Ketika di masjid umum, banyak perlakuan yang tidak mengenakkan dihadapi oleh para santri waria. Orang-orang tidak mau bersalaman dengan mereka. Berdekatan pun ogah. Langsung pergi.

KETIKA beribadah di keramaian, waria seringkali tetap menggunakan sarung. Namun, gaya tubuhnya tidak bisa berbohong. Klemer-klemer. Orang dapat menilai bahwa ia bukan lelaki tulen. Berbeda jika di Al-Fatah. Santri waria dibebaskan dalam hal  pakaian beribadah. Senyaman mereka. Menurut Shinta Ratri, yang penting menutup aurat, bersih, dan khusyuk ketika berhadapan dengan Tuhan.

Waria begitu peka dengan bahasa tubuh yang menolak dan pandangan menghina yang ditunjukkan banyak orang. Sebagai manusia, wajar perasaan mereka terluka.

“Karena opini-opini yang salah, waria kemudian yang pertama kali terkena dampak. Sebab, kami paling tampak. Kalau orang mencari lesbian, gay, atau bisexual, mereka tidak langsung tampak di tengah masyarakat,” kata Shinta. 

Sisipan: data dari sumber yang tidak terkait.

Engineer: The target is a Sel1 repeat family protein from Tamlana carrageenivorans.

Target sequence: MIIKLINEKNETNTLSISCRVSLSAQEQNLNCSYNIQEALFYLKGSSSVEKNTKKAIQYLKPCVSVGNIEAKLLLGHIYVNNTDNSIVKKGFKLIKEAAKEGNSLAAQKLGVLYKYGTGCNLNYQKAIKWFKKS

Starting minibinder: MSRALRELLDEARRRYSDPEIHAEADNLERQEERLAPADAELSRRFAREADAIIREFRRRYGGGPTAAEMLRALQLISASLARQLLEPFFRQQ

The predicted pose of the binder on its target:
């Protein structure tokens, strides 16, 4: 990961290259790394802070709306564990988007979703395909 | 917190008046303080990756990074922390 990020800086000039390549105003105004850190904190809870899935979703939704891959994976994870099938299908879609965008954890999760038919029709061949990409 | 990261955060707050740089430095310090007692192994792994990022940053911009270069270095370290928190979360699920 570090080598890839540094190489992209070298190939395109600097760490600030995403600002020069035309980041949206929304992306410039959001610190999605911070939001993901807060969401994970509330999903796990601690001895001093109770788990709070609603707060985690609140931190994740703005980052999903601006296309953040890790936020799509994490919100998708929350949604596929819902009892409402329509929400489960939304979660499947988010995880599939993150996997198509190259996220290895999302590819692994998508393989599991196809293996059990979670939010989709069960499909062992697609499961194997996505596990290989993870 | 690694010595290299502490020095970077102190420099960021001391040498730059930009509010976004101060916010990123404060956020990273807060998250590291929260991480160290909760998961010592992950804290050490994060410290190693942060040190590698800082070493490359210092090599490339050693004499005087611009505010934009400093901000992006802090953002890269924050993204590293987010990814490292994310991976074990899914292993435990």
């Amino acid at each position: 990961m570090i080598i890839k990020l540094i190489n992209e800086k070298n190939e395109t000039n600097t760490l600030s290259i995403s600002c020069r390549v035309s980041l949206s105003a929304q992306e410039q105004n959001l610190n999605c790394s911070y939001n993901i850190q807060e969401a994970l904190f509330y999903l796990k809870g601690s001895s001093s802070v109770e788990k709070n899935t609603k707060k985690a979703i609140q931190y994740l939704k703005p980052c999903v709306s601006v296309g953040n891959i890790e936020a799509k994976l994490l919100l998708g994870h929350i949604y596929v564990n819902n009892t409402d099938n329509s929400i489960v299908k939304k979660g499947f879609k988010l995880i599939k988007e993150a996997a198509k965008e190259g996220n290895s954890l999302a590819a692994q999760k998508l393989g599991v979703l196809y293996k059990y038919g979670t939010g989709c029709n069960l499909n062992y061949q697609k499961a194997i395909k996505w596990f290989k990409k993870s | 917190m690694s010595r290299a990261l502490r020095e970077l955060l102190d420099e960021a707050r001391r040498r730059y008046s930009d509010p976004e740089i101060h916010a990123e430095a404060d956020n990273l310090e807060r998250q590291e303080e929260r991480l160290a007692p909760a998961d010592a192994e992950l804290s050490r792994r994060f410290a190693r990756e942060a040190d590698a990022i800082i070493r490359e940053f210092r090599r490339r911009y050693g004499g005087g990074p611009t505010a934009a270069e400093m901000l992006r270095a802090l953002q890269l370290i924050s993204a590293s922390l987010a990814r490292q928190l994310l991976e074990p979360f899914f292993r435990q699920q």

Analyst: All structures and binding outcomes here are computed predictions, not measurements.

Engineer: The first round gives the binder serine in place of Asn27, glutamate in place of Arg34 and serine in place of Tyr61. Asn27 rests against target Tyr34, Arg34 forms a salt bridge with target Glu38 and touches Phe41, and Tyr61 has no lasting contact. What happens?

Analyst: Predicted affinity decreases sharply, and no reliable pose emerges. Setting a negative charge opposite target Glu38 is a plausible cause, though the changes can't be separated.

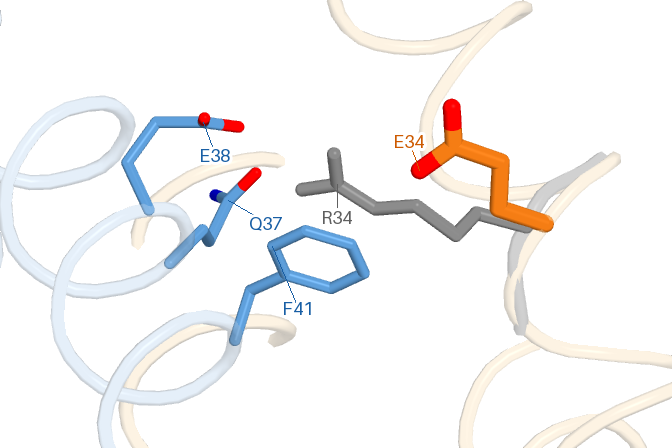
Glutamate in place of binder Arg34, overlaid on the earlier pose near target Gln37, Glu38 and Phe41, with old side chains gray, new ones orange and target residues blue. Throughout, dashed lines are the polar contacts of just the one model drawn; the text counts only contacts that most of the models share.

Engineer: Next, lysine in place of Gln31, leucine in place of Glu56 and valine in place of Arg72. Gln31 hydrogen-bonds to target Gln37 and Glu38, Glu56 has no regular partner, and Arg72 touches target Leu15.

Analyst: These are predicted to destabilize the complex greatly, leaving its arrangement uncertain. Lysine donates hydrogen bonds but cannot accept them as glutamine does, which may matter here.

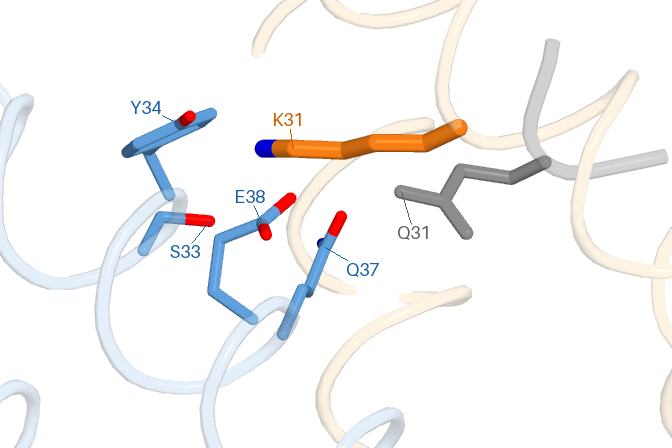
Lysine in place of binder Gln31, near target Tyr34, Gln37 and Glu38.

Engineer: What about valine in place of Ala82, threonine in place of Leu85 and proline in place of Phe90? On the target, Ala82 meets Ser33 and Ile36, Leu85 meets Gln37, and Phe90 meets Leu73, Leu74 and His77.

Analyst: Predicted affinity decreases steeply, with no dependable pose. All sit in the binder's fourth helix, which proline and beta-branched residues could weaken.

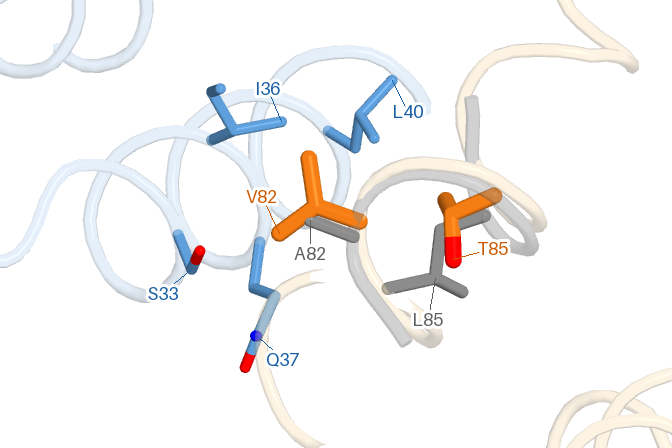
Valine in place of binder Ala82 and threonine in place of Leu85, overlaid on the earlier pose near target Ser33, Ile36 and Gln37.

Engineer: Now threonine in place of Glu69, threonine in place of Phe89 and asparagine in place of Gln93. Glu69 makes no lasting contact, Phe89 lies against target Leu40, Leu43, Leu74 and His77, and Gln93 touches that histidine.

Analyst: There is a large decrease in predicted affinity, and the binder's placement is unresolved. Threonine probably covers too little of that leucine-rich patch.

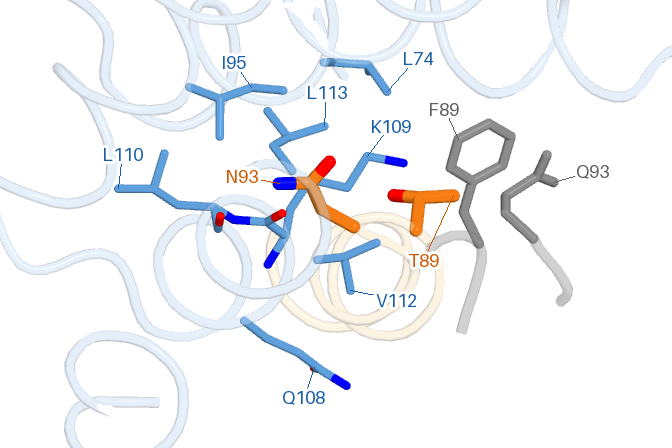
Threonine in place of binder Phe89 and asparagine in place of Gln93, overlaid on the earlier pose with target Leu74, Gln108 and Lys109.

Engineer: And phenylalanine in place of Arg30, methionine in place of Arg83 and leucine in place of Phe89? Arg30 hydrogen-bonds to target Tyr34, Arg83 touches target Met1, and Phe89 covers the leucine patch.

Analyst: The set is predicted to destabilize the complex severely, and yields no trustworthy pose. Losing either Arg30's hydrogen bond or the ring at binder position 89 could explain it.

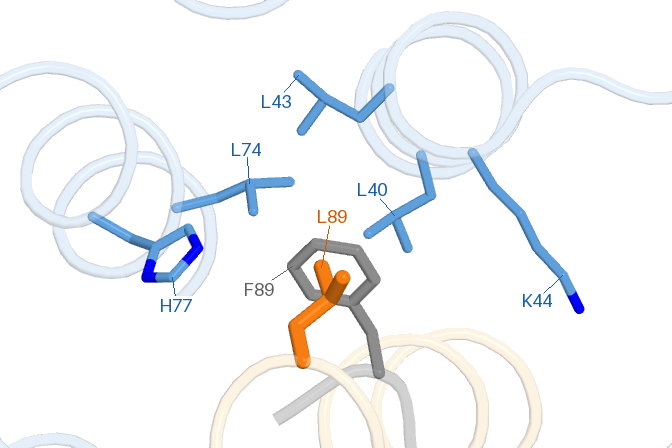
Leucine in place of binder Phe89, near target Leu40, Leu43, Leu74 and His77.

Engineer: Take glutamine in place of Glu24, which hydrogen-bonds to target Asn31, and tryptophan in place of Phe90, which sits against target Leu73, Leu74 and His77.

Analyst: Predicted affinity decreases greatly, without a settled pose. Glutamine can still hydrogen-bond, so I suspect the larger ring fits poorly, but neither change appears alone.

  Kejadian-kejadian seperti itu membuat para waria lebih nyaman salat di rumah. Sebab, tidak akan ada yang mengejek atau menolak mereka. “Di luar sana, masih banyak yang menganggap waria tidak patut untuk beribadah karena dianggap pendosa,” katanya.

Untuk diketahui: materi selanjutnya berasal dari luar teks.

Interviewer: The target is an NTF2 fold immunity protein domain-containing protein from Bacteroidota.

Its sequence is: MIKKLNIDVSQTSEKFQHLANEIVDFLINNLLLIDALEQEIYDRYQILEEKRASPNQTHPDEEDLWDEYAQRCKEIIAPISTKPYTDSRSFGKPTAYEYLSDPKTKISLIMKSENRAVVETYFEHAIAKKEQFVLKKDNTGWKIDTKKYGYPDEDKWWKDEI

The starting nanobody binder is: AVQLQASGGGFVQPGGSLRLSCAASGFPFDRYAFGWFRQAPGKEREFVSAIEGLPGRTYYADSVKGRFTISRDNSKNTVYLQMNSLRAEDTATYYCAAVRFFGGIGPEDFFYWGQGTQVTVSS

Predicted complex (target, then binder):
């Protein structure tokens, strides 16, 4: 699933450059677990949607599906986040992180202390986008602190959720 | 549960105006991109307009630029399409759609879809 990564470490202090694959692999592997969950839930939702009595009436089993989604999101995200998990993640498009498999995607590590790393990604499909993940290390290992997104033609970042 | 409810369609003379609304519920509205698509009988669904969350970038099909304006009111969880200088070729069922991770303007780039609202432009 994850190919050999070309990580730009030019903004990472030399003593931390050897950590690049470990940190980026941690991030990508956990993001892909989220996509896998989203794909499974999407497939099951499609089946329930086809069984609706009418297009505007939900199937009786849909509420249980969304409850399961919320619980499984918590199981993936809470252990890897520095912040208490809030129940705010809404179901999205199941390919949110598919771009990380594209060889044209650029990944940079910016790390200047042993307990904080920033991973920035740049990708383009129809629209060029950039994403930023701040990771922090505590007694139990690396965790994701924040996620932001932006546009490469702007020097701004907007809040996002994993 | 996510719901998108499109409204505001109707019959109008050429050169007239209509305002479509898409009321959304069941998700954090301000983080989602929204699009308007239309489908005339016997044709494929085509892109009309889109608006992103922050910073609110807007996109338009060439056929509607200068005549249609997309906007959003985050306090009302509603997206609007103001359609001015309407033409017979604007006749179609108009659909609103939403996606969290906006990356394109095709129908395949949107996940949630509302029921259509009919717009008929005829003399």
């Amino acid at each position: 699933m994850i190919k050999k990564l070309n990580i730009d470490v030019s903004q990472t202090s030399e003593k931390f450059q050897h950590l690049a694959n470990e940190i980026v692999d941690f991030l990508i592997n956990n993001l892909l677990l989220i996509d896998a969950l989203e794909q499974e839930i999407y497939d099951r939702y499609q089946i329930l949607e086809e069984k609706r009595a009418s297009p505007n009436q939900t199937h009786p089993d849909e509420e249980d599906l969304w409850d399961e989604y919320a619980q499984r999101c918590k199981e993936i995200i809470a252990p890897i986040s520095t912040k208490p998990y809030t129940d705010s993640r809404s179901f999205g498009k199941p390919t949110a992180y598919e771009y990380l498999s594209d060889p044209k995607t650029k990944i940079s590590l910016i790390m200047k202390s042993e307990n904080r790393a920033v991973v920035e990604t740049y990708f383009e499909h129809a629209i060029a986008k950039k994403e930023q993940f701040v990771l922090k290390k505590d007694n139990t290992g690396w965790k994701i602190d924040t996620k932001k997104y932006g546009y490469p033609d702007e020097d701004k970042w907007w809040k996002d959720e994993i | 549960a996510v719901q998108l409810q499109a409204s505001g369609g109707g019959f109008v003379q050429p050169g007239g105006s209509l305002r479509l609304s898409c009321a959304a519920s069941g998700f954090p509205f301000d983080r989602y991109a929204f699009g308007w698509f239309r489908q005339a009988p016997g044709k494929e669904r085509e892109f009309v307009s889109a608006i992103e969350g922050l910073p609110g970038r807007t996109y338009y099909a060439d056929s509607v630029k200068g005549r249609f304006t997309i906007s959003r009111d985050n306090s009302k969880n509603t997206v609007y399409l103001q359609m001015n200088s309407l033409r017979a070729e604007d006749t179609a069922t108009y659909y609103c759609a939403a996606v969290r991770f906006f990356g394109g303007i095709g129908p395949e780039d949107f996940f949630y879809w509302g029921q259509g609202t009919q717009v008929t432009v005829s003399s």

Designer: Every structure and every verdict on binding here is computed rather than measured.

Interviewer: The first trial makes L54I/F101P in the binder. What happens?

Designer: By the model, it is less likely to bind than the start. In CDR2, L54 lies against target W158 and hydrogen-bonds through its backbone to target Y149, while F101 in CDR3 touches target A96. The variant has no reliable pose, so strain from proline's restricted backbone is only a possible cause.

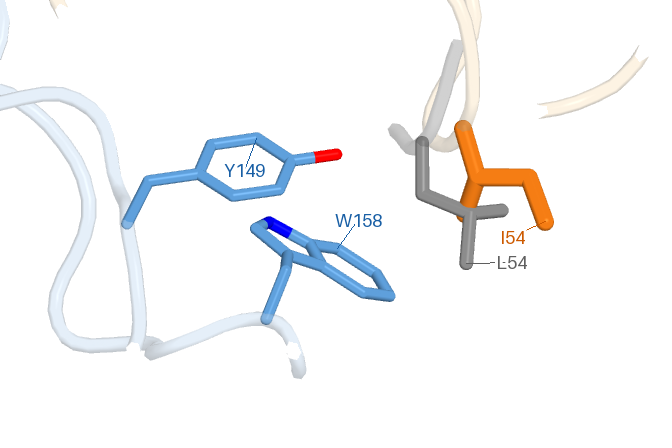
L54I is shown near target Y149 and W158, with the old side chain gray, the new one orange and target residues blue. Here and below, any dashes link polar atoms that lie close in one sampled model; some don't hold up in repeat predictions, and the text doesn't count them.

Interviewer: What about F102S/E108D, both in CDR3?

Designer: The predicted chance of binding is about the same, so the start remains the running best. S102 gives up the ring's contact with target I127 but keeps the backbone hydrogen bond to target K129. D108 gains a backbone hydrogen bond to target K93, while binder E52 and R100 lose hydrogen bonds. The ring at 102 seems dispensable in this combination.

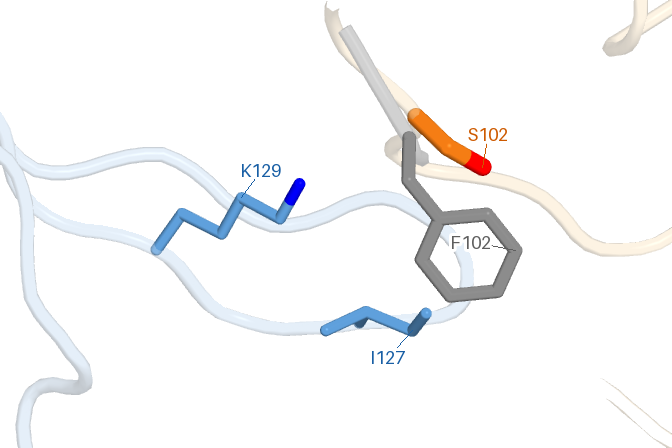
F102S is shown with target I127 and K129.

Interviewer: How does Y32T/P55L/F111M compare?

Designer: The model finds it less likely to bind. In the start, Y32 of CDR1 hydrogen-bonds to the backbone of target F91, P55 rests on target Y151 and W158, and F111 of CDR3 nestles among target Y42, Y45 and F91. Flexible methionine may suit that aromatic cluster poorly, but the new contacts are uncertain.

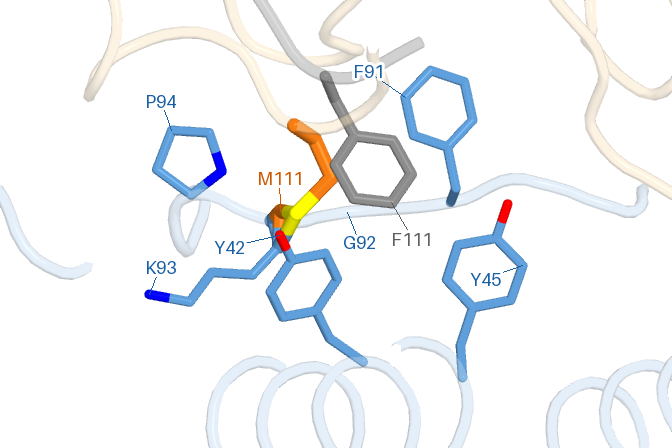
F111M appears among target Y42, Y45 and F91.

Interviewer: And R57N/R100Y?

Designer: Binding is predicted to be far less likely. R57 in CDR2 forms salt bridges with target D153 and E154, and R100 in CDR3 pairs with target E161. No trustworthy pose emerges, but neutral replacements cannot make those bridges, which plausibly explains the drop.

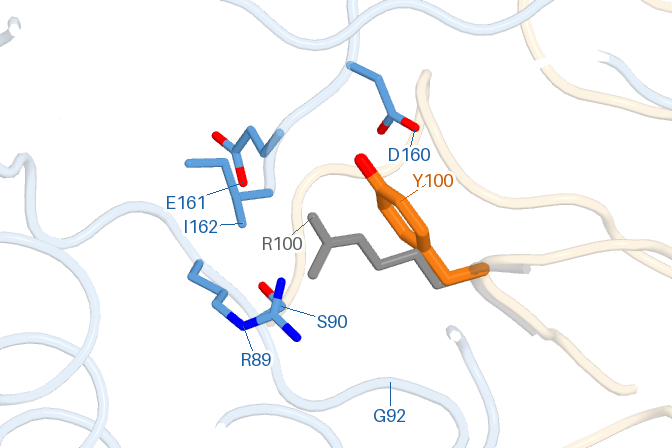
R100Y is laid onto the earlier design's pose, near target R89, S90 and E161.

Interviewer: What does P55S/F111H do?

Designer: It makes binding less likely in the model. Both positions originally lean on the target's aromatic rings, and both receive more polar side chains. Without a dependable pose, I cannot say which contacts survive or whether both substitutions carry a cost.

Ada juga yang menuding para waria di pesantren mau membuat hukum sendiri dan “aliran” baru. Padahal, mereka mengucapkan doa dan membaca Alquran yang sama. Mereka juga belajar dari para pembimbing yang kompeten. Kawan-kawan dari Nahdlatul Ulama (NU), ustaz dan ustazah mendukung kegiatan beribadah di pondok pesantren.

Puncaknya pada Februari 2016. 

Front Jihad Islam (FJI)  menggeruduk AL-Fatah untuk membubarkan pondok pesantren itu. Menurut mereka, para waria tidak layak beribadah sebelum bertobat menjadi laki-laki. Kejadian itu membawa trauma tersendiri bagi Al-Fatah. Kegiatan pondok pesantren pun berhenti.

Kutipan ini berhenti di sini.